Look for "this" in each line of the entries, and return the matching lines.

⁂

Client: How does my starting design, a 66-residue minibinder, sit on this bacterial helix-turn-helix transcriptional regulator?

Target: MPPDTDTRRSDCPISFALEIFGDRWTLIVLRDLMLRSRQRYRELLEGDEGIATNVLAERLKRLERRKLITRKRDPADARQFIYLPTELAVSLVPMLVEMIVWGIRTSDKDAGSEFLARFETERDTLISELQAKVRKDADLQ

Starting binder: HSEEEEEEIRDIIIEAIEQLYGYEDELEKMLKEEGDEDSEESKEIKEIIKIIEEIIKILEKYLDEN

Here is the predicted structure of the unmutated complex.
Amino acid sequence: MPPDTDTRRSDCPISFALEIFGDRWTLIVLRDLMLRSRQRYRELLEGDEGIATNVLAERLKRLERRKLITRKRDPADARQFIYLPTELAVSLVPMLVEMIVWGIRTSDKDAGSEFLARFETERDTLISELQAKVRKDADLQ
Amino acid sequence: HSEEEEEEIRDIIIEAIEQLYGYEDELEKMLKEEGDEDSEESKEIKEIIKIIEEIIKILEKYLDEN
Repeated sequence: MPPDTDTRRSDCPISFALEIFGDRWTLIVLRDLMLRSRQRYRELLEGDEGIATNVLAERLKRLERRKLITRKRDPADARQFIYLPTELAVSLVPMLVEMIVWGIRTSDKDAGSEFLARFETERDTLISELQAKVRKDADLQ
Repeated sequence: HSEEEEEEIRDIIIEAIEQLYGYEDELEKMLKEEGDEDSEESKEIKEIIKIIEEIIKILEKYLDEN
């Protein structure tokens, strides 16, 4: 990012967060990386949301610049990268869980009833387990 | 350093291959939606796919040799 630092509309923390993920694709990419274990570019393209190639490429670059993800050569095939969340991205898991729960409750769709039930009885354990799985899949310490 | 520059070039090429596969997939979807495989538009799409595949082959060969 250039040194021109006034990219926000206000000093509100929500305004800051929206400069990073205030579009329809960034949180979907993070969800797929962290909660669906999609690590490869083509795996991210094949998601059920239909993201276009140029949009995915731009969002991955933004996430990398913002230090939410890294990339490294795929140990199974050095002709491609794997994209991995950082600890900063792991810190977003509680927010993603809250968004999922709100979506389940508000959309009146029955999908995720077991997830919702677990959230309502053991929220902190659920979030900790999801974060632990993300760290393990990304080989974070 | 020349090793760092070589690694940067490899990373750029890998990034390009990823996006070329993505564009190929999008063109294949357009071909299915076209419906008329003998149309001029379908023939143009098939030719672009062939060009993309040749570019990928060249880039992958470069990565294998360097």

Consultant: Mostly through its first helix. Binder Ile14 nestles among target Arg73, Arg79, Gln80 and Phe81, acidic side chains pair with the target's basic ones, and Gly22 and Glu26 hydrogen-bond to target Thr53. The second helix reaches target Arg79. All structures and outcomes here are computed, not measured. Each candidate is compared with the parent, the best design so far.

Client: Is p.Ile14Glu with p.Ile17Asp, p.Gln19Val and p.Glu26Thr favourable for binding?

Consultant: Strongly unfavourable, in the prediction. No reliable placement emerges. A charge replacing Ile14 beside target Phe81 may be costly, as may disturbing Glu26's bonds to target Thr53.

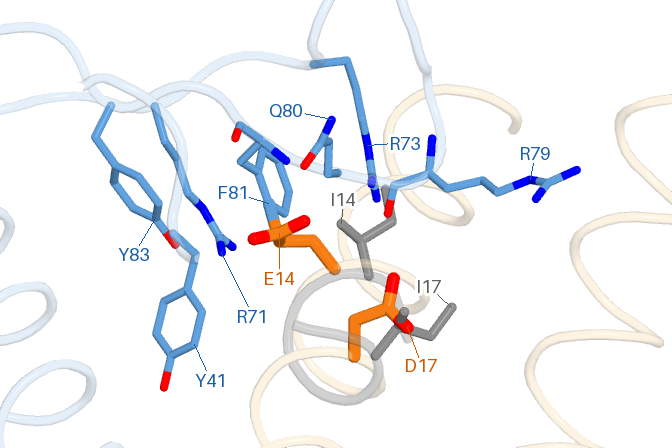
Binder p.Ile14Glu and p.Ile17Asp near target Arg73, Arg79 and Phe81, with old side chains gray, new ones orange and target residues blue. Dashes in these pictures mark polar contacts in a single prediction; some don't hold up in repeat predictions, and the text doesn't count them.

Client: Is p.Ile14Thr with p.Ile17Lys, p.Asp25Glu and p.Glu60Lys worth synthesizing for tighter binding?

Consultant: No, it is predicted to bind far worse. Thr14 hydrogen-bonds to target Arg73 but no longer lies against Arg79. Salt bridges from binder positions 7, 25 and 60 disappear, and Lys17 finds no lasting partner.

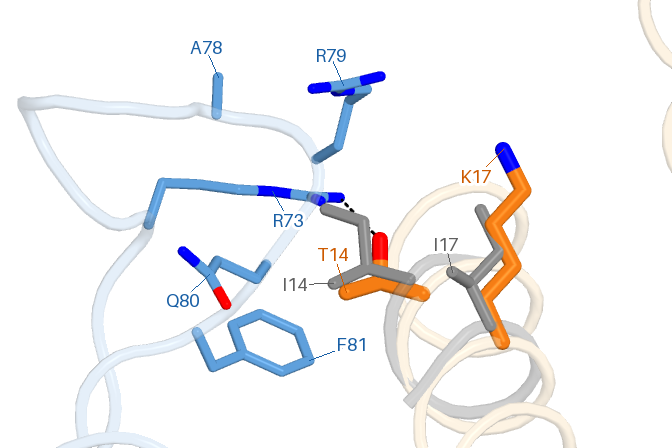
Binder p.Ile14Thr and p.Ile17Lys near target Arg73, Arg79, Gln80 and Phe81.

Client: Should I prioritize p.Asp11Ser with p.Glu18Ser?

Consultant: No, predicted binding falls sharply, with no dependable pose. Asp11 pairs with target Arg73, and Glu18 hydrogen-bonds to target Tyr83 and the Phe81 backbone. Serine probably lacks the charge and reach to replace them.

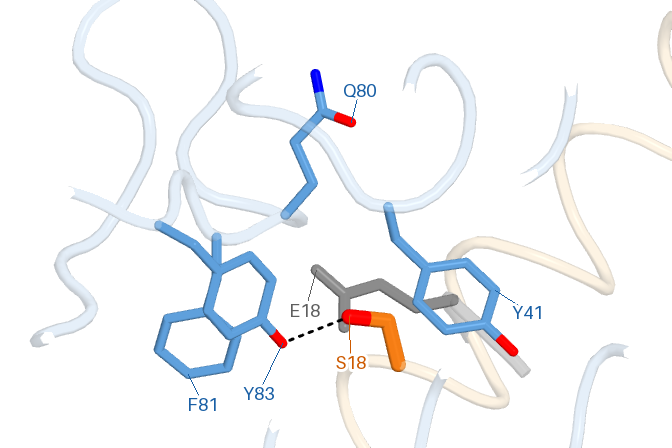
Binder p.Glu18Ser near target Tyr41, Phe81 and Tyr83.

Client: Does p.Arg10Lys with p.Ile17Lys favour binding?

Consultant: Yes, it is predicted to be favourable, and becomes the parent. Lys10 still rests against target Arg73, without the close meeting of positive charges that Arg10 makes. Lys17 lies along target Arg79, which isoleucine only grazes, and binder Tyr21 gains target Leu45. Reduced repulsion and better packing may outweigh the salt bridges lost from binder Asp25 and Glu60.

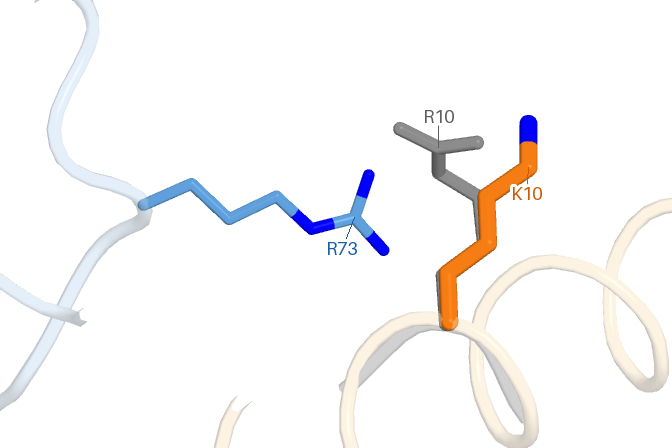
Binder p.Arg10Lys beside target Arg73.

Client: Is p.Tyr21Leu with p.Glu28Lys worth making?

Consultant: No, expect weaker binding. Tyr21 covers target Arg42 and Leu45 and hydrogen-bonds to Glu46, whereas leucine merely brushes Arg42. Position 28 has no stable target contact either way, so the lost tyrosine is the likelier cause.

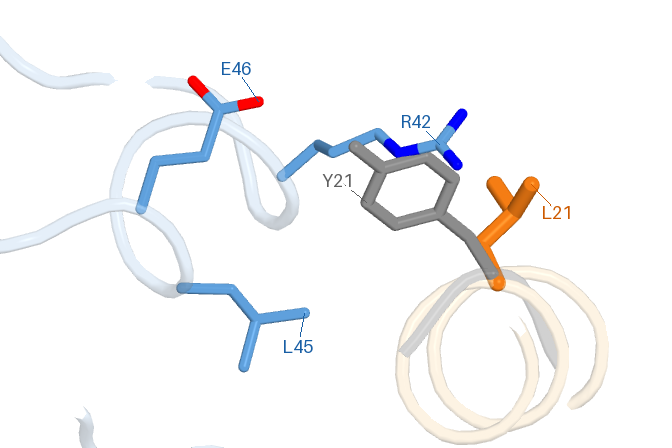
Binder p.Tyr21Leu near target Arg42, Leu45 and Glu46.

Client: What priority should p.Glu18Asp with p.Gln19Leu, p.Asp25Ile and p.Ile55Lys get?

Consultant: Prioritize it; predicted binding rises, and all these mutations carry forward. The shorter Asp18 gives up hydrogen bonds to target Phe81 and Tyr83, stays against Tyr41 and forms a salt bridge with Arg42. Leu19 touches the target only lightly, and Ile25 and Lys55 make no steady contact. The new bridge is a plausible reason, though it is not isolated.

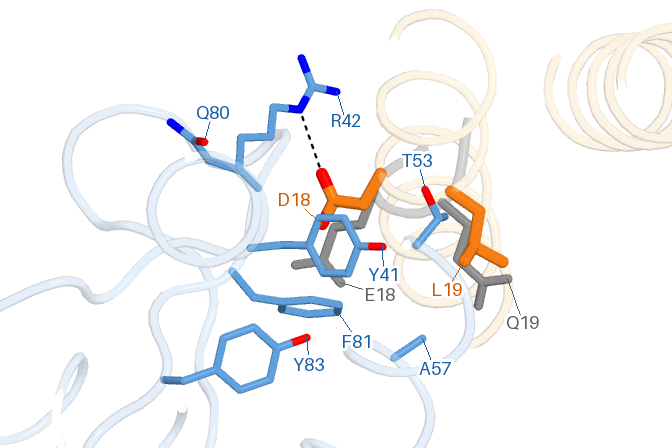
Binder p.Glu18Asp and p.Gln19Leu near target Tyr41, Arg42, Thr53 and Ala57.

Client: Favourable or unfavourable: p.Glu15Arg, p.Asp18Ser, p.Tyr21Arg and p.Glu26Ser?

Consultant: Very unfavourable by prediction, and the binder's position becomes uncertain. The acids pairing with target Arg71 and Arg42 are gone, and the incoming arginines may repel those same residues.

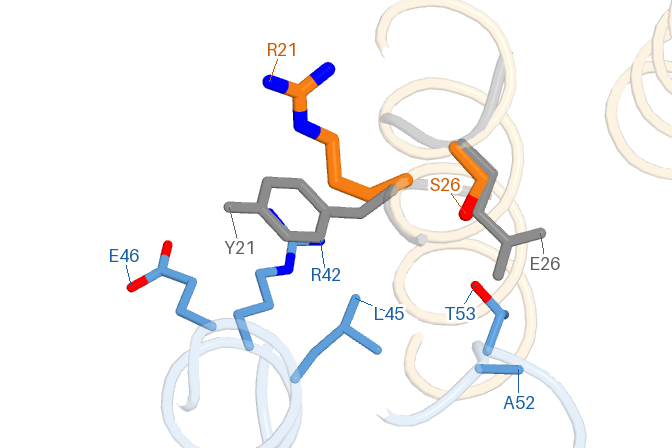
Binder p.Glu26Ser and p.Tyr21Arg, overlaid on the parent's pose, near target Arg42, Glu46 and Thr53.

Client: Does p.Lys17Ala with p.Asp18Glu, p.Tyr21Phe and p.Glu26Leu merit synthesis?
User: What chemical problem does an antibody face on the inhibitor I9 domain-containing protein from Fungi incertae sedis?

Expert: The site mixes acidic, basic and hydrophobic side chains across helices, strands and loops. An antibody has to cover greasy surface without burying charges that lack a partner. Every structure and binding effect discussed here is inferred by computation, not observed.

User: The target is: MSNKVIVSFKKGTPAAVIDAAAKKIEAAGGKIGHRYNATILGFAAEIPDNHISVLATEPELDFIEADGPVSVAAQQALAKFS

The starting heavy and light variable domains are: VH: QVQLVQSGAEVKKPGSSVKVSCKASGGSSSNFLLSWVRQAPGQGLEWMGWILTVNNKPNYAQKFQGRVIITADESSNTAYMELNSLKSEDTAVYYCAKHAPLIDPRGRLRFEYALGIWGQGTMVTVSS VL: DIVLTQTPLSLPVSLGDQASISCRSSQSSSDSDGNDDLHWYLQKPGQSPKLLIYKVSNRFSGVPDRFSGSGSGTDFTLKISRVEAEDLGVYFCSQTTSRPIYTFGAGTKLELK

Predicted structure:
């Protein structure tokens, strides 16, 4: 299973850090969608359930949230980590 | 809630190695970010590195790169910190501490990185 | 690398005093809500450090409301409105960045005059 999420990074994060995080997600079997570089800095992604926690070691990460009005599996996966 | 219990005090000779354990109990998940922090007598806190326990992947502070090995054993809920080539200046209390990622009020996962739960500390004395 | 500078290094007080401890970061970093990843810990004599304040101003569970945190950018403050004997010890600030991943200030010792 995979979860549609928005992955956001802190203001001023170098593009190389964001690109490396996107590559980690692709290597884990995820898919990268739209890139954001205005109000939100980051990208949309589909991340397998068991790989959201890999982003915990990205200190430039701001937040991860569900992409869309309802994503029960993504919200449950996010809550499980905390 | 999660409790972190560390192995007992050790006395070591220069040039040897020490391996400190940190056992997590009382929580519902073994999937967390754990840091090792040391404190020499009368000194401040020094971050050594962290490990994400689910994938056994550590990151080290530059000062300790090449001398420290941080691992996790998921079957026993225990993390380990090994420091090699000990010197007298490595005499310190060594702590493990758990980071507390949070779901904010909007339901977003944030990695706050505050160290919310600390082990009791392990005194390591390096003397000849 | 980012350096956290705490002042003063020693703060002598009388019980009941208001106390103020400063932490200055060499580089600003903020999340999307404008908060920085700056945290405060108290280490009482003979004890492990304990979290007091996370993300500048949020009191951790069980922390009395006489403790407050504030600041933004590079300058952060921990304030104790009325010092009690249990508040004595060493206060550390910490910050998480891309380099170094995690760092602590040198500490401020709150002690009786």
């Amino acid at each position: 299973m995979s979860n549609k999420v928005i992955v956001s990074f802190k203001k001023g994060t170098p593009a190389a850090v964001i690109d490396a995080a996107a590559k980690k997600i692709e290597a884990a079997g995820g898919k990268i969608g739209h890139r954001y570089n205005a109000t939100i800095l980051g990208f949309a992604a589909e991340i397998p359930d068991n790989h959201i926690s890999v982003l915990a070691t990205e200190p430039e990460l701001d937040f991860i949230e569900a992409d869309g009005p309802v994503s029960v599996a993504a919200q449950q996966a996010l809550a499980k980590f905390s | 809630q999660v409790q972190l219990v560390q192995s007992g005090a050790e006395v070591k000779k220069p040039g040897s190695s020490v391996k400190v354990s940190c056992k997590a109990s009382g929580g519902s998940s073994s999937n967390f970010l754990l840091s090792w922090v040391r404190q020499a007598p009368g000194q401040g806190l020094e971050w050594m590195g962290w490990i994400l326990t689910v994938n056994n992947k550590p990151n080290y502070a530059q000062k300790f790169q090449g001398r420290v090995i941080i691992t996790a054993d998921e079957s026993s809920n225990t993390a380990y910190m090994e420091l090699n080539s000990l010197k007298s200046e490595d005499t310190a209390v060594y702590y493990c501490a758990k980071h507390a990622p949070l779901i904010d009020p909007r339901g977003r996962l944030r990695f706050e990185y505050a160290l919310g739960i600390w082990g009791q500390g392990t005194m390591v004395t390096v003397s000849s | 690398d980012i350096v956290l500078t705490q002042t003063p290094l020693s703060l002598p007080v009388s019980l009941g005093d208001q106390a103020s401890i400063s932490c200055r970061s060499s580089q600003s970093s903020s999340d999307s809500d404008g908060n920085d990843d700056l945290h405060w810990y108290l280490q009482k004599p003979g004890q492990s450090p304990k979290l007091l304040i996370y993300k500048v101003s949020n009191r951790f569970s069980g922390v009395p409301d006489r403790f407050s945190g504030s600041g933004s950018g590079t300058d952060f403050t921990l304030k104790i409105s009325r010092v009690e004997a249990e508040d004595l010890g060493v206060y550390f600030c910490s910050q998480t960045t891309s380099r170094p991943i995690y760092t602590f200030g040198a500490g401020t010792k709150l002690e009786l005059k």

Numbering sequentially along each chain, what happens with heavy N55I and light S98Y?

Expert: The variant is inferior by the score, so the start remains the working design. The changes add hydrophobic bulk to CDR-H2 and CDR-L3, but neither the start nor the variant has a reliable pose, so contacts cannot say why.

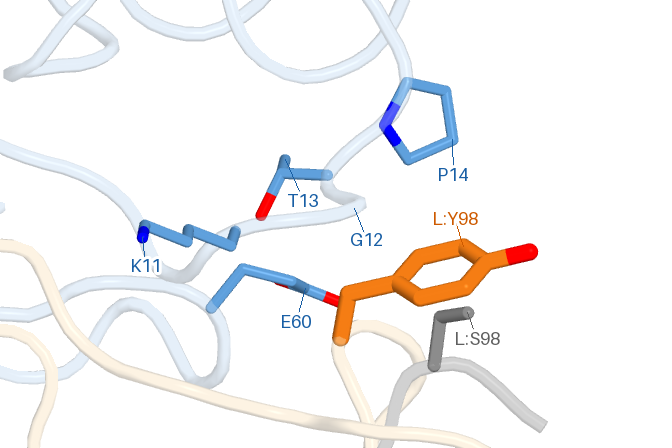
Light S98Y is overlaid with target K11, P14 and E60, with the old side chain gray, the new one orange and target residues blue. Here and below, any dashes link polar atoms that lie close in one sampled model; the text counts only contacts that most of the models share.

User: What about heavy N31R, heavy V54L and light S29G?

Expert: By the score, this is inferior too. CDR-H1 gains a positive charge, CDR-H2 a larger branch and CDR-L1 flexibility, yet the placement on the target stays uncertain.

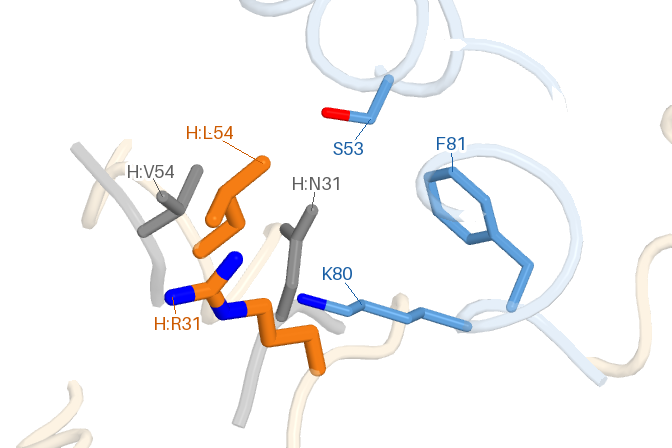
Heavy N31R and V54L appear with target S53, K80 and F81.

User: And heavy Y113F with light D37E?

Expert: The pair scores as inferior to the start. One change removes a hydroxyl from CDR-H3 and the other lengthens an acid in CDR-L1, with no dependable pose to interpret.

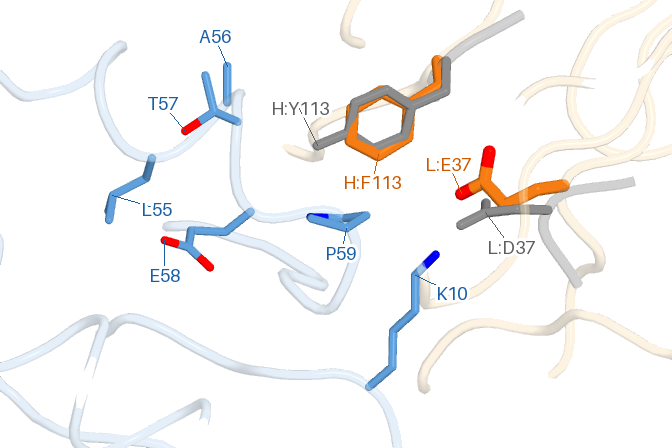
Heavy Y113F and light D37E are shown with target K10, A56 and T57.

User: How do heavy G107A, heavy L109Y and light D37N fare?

⁂

OUTPUT OF THE TASK →
Client: How does my starting design, a 66-residue minibinder, sit on this bacterial helix-turn-helix transcriptional regulator?
Expert: By the score, this is inferior too. CDR-H1 gains a positive charge, CDR-H2 a larger branch and CDR-L1 flexibility, yet the placement on the target stays uncertain.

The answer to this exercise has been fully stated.